Here’s the reality, now backed by numbers:
Those who relied on mainstream sources - the network evening newscasts or national newspapers that President Donald Trump constantly blasts as "fake news" - got an accurate assessment of the pandemic's risks. Those were the news consumers who were more likely to respond accordingly, protecting themselves and others against the disease that has now killed more than 123,000 in the United States with no end in sight.
Those who relied on Fox or, say, radio personality Rush Limbaugh, came to believe that vitamin C was a possible remedy, that the Chinese government created the virus in a lab, and that government health agencies were exaggerating the dangers in the hopes of damaging Trump politically, a survey showed.
"That's the real evil of this type of programming," Arthur West of the Washington League for Increased Transparency and Ethics, which sued Fox News in April over its coronavirus coverage, told the Times of San Diego. "We believe it delayed and interfered with a prompt and adequate response to this coronavirus pandemic." (A Fox News lawyer called the suit "wrong on the facts, frivolous on the law," and said it would be defended vigorously; a judge dismissed the suit in May.)
Beyond the risks the general public faces from consuming this nonsense and misinformation, there’s the fact that the president himself has been picking up these same ideas and using them to steer policy. Instead of tapping experts in the medical and scientific community — many of whom are on the government payroll — he has chosen to educate himself by watching right-wing news outlets.
Recall the South Carolina campaign rally in late February where Trump dissed his political adversaries' criticism of his virus response as "their new hoax." Or the Feb. 26 White House news conference where he said of the virus: "We're going to be pretty soon at only five people. And we could be at just one or two people over the next short period of time." The next day, he offered his now-infamous "it's going to disappear" reassurance.
As the weeks went on, and the toll of the virus became undeniable, Fox's offerings became somewhat more responsible, but viewers were misled for far too long. As late as March 6, a Fox "medical contributor" was falsely assuring Sean Hannity's audience that the virus wasn't all that bad: "At worst, worst-case scenario, it could be the flu."
To his credit, Fox’s Tucker Carlson was delivering a different, much more reality-based, message, but he was an outlier on the network in those early weeks of the crisis. In fact, one of the studies found that Carlson viewers took protective measures much earlier than Hannity viewers.
The upshot was clear: For too long, many devotees of most right-wing news decided they didn't need to stay home.
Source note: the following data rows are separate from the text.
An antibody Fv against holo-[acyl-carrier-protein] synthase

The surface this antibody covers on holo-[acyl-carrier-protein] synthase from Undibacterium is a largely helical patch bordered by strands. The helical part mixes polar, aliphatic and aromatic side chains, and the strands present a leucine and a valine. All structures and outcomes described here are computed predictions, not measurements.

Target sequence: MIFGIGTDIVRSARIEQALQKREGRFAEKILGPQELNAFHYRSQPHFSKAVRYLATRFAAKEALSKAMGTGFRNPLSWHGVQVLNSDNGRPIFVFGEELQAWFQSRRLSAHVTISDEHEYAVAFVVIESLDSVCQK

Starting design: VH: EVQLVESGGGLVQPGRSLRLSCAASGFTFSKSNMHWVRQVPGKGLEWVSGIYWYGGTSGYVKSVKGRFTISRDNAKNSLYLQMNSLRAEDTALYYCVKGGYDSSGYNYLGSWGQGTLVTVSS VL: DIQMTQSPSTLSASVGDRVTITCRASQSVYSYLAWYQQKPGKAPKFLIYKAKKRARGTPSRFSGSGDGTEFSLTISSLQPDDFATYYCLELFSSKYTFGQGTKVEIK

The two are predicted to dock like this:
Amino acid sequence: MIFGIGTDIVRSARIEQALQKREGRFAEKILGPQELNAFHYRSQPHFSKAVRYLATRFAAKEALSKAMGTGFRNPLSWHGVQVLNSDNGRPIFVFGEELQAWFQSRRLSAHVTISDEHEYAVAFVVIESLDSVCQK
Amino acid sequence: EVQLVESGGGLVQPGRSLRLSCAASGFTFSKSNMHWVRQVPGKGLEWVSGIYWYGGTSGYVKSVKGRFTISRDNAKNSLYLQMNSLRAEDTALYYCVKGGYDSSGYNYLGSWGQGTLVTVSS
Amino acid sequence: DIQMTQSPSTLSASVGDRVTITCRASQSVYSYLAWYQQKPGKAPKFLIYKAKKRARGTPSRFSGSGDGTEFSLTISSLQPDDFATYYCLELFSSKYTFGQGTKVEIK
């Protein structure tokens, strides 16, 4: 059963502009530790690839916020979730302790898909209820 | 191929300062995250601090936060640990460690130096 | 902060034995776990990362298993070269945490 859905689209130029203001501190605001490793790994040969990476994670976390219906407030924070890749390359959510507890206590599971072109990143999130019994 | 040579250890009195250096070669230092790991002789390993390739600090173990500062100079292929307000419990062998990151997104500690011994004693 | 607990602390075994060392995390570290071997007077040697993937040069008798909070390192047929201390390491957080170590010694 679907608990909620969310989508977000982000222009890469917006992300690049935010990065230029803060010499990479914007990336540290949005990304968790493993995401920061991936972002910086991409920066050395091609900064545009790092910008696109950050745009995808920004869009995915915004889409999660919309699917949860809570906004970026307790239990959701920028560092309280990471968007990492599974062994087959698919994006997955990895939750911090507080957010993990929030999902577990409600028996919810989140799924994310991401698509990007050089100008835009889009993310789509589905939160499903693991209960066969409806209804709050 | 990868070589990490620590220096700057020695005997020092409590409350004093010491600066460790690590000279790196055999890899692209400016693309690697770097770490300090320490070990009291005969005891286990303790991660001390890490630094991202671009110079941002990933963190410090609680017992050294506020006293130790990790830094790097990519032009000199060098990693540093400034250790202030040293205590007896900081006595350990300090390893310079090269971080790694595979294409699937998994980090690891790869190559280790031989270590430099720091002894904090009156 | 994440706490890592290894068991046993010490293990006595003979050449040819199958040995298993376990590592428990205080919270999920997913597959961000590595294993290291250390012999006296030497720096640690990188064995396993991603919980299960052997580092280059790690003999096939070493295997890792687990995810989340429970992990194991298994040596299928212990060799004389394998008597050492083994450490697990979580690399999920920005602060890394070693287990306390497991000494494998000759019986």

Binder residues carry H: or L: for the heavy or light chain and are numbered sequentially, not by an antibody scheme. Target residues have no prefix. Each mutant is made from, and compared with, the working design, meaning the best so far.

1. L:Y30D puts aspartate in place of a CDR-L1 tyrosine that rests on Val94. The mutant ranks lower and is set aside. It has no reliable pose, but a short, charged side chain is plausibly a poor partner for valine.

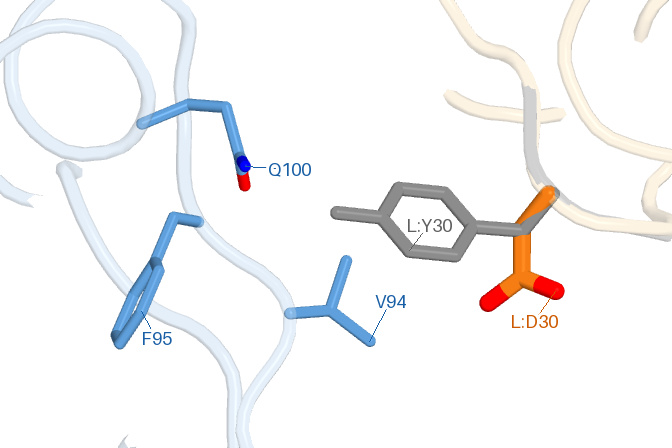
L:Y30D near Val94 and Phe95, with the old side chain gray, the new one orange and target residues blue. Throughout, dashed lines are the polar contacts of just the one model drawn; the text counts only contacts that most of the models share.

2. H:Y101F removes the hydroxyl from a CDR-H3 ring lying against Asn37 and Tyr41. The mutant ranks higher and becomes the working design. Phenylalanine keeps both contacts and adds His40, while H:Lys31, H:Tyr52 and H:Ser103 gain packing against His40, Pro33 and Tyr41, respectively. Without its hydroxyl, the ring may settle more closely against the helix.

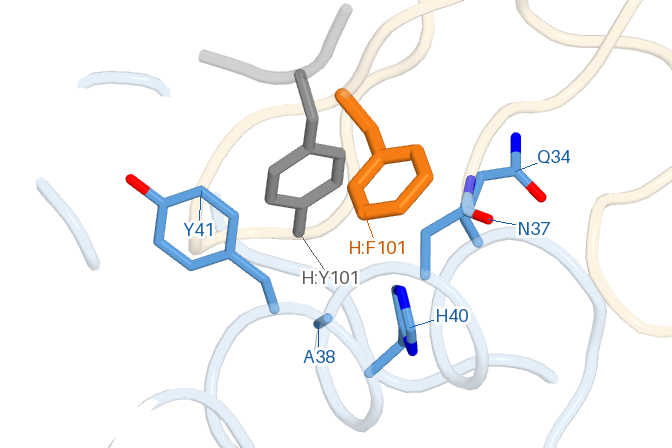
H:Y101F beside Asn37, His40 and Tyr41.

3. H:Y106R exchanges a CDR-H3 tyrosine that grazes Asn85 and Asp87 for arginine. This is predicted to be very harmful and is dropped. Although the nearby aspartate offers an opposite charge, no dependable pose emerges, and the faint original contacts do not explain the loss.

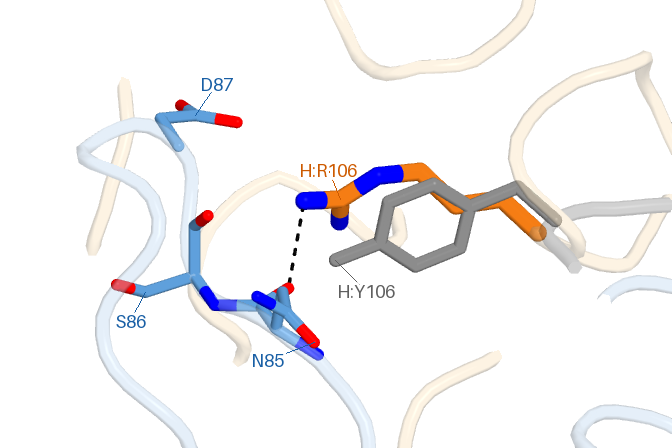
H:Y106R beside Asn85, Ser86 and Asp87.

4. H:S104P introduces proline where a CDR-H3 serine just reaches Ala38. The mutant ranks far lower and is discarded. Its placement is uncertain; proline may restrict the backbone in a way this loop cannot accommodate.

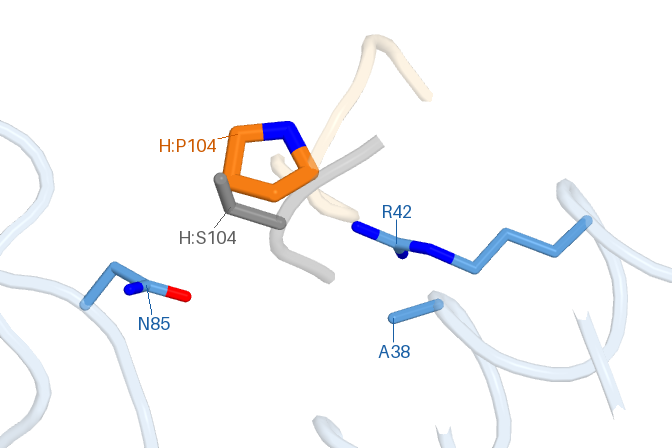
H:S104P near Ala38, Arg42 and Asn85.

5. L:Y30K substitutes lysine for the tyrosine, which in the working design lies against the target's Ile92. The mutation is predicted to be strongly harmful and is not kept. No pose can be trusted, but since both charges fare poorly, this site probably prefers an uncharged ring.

Others absorbed the idea that wearing a protective mask was an act of left-leaning partisanship.
But disease leaps across the political aisle quite nimbly.
And so, it's tragic - but again not all that surprising - to see the virus spiking now in red states where governors and other public officials joined Trump and his favorite news outlets early on in downplaying the dangers.
When confronted with the information in one study that cast Sean Hannity in a dim light, Fox News responded with defensive gaslighting - even using the specific phrase "reckless disregard for the truth," which is most typically deployed by those threatening a libel suit.
Fox's response also included releasing a timeline of Hannity segments in the early months of this year - with titles such as, "We have the best people working on coronavirus" - to prove the show covered the topic relentlessly. The network noted that Hannity interviewed the nation's top infectious-disease expert, Anthony S. Fauci, as early as January.
Hannity's interviews, though, tend to be exercises in Trump sycophancy rather than fact-finding missions. His first probing question to Fauci in a March interview: "The quarantine that the president did within three weeks, (which was) the fastest ever - do you believe it likely prevented thousands of Americans from contracting the virus and was a smart thing to do?"
One of the study's authors persuasively rejected Fox's criticism that underlying data was chosen unfairly: There's no "cherry-picking" possible, he said, because the independent coders read every transcript between late January and late March. These academic studies, published in Harvard Kennedy School Misinformation Review and the National Bureau of Economic Research, are cautious. They don't make wild claims, and they wisely hedge their conclusions because they don't want to go too far.
Still, it’s difficult to come away from them without believing that serious harm has been done. And that it’s far from over.